[TASK INPUT]
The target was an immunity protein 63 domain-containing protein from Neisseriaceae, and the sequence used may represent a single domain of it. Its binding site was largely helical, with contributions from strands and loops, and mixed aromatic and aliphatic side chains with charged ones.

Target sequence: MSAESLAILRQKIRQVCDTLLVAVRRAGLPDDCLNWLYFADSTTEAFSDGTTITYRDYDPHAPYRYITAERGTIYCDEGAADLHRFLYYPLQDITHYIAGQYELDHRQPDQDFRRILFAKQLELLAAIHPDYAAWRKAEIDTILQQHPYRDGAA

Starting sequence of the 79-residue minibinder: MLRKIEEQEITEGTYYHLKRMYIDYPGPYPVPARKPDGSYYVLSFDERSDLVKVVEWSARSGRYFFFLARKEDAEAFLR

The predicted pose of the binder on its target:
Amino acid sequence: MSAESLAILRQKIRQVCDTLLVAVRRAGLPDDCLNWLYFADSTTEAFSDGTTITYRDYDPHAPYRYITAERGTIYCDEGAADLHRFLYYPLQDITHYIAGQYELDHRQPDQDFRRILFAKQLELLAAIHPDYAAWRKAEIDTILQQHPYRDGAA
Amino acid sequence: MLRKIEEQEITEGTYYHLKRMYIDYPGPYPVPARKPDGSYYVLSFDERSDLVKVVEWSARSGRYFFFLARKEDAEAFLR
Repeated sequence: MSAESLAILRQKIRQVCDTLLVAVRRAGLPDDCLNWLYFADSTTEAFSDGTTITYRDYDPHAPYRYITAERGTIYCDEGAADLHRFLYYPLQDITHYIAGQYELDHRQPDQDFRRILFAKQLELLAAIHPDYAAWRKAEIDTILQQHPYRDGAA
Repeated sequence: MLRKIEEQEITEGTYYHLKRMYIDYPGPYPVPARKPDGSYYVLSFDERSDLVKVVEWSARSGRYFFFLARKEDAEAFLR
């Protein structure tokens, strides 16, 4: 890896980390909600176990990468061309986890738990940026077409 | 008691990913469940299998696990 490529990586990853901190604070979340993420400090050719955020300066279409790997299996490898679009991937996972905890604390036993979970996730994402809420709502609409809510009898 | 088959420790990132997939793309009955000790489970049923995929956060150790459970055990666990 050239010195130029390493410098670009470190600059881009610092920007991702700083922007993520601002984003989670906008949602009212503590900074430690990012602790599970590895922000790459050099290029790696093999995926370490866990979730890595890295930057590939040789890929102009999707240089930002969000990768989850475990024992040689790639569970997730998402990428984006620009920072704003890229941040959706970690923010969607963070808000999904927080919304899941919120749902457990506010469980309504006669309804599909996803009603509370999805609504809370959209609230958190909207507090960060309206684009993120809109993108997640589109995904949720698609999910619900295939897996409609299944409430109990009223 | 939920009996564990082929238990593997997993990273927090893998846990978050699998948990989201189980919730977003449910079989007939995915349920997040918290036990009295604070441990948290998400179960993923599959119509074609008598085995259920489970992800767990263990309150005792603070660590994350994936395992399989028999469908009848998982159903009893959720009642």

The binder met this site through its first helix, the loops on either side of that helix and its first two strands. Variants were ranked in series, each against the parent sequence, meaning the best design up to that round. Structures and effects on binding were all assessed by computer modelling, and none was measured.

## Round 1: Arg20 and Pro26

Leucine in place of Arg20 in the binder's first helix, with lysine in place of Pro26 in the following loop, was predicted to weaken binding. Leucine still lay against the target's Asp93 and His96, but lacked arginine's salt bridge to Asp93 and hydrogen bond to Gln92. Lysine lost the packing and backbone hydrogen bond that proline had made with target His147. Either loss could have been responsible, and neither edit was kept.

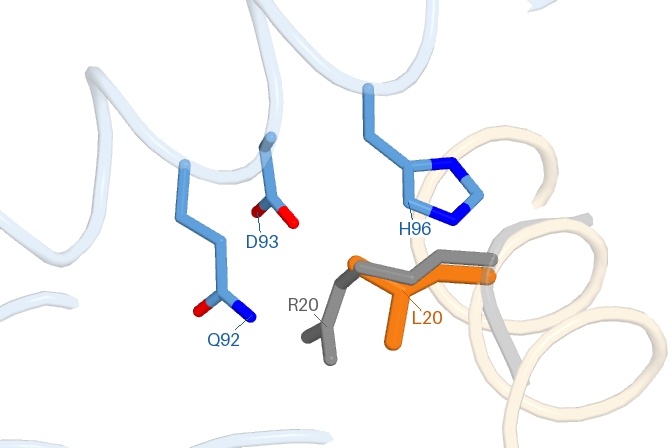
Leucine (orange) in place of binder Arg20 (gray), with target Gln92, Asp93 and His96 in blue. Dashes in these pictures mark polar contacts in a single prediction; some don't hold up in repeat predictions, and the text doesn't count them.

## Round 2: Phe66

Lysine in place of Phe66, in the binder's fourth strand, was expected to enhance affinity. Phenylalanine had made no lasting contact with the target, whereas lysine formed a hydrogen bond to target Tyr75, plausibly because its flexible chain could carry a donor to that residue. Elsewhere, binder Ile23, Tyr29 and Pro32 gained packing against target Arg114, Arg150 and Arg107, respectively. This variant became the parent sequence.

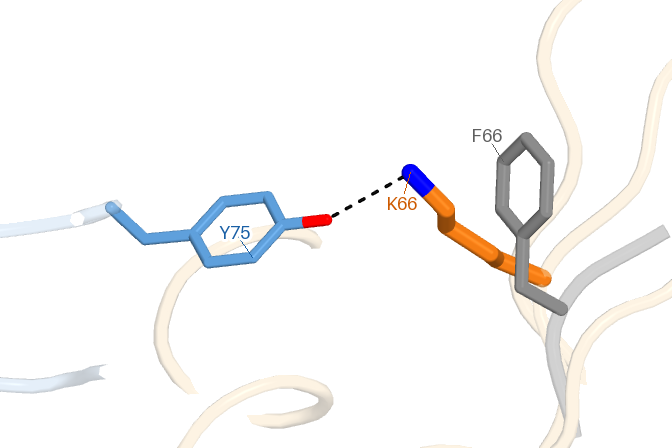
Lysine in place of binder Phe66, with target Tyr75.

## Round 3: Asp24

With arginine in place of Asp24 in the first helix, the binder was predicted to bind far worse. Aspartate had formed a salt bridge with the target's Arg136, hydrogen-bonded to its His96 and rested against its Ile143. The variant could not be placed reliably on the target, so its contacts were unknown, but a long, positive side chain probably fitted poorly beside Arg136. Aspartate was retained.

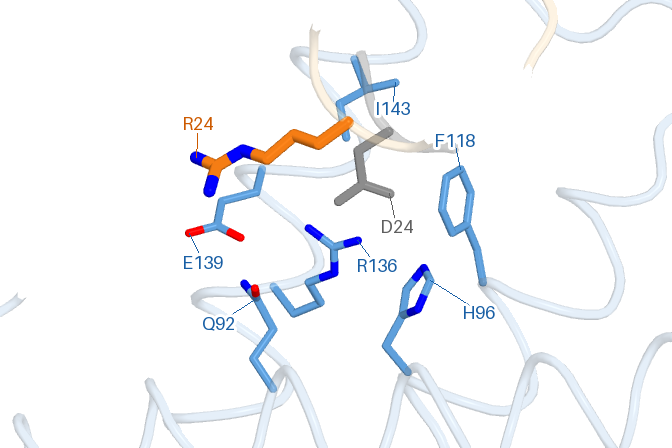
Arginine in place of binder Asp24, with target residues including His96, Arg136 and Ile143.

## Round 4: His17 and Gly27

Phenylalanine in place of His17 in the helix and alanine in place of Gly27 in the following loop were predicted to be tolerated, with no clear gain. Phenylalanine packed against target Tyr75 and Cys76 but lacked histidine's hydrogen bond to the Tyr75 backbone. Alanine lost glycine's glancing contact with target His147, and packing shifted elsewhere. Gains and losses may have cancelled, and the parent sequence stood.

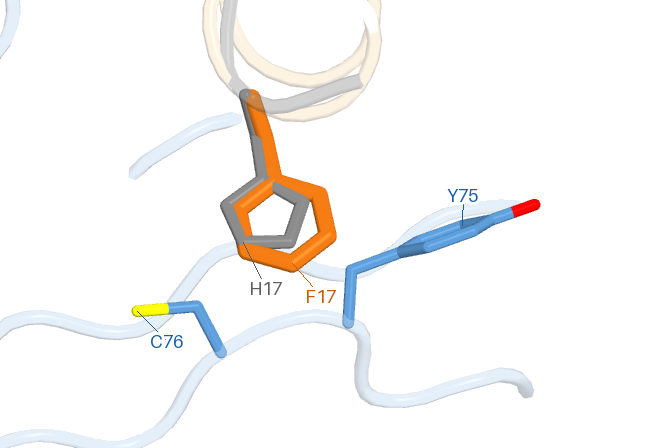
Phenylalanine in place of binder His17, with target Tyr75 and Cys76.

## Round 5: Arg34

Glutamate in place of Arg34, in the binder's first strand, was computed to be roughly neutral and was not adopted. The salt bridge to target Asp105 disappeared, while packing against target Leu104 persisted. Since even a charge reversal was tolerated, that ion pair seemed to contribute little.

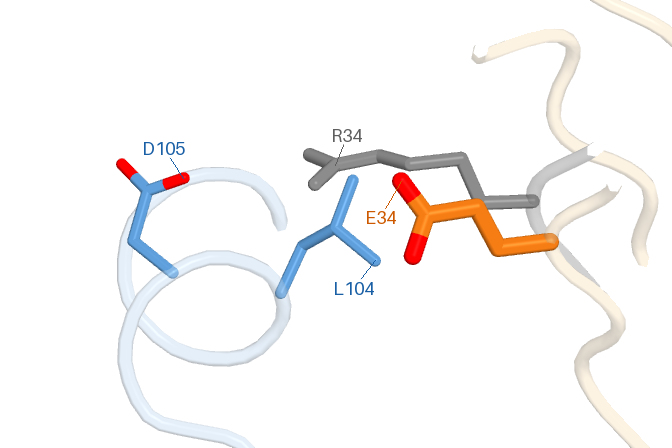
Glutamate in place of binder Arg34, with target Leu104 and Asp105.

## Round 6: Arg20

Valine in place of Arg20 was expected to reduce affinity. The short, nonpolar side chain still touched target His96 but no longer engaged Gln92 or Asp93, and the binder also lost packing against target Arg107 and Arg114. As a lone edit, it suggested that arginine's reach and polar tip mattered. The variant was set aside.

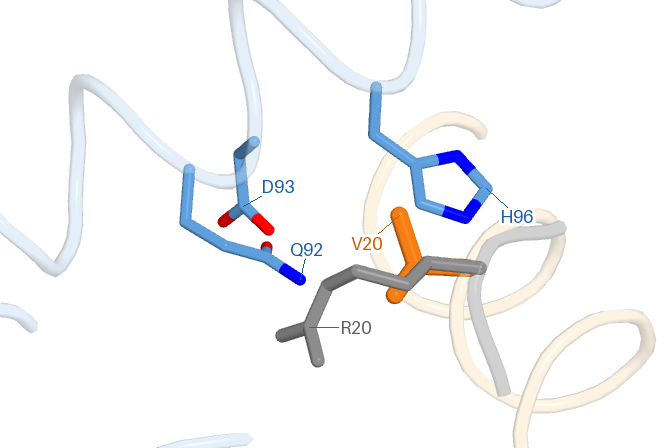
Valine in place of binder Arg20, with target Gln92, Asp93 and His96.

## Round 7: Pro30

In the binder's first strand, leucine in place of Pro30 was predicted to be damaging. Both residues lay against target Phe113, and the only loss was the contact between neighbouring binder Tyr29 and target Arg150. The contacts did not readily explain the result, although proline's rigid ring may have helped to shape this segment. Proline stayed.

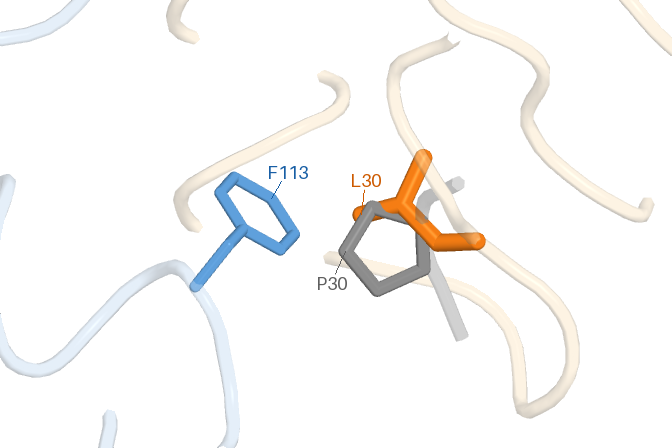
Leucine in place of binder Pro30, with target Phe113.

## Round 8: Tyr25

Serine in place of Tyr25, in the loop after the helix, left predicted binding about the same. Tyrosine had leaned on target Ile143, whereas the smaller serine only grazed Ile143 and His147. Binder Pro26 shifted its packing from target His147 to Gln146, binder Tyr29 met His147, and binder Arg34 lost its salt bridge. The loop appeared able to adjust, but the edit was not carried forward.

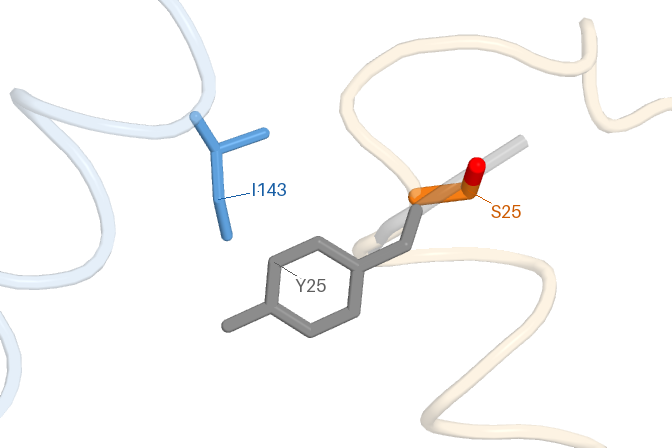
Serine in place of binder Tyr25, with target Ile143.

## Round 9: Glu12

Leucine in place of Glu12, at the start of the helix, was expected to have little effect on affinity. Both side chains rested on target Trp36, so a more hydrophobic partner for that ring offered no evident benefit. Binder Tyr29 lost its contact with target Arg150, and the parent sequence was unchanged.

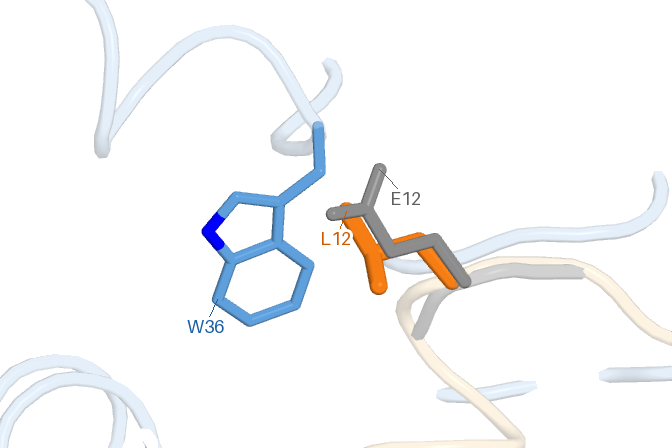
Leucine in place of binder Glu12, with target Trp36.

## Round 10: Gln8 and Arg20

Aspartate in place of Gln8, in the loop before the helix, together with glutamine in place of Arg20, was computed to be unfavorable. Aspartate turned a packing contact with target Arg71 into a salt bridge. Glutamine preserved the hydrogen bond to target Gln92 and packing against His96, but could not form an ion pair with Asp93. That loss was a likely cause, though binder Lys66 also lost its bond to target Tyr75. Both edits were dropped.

[TASK REQUIREMENTS]
From the records above, quote word for word only the lines beginning at the line that has "## Round 4: His17 and Gly27" and stopping after the line that has "## Round 5: Arg34". Omit the pictures.

[WRITTEN ANSWER]
## Round 4: His17 and Gly27

Phenylalanine in place of His17 in the helix and alanine in place of Gly27 in the following loop were predicted to be tolerated, with no clear gain. Phenylalanine packed against target Tyr75 and Cys76 but lacked histidine's hydrogen bond to the Tyr75 backbone. Alanine lost glycine's glancing contact with target His147, and packing shifted elsewhere. Gains and losses may have cancelled, and the parent sequence stood.

Phenylalanine in place of binder His17, with target Tyr75 and Cys76.

## Round 5: Arg34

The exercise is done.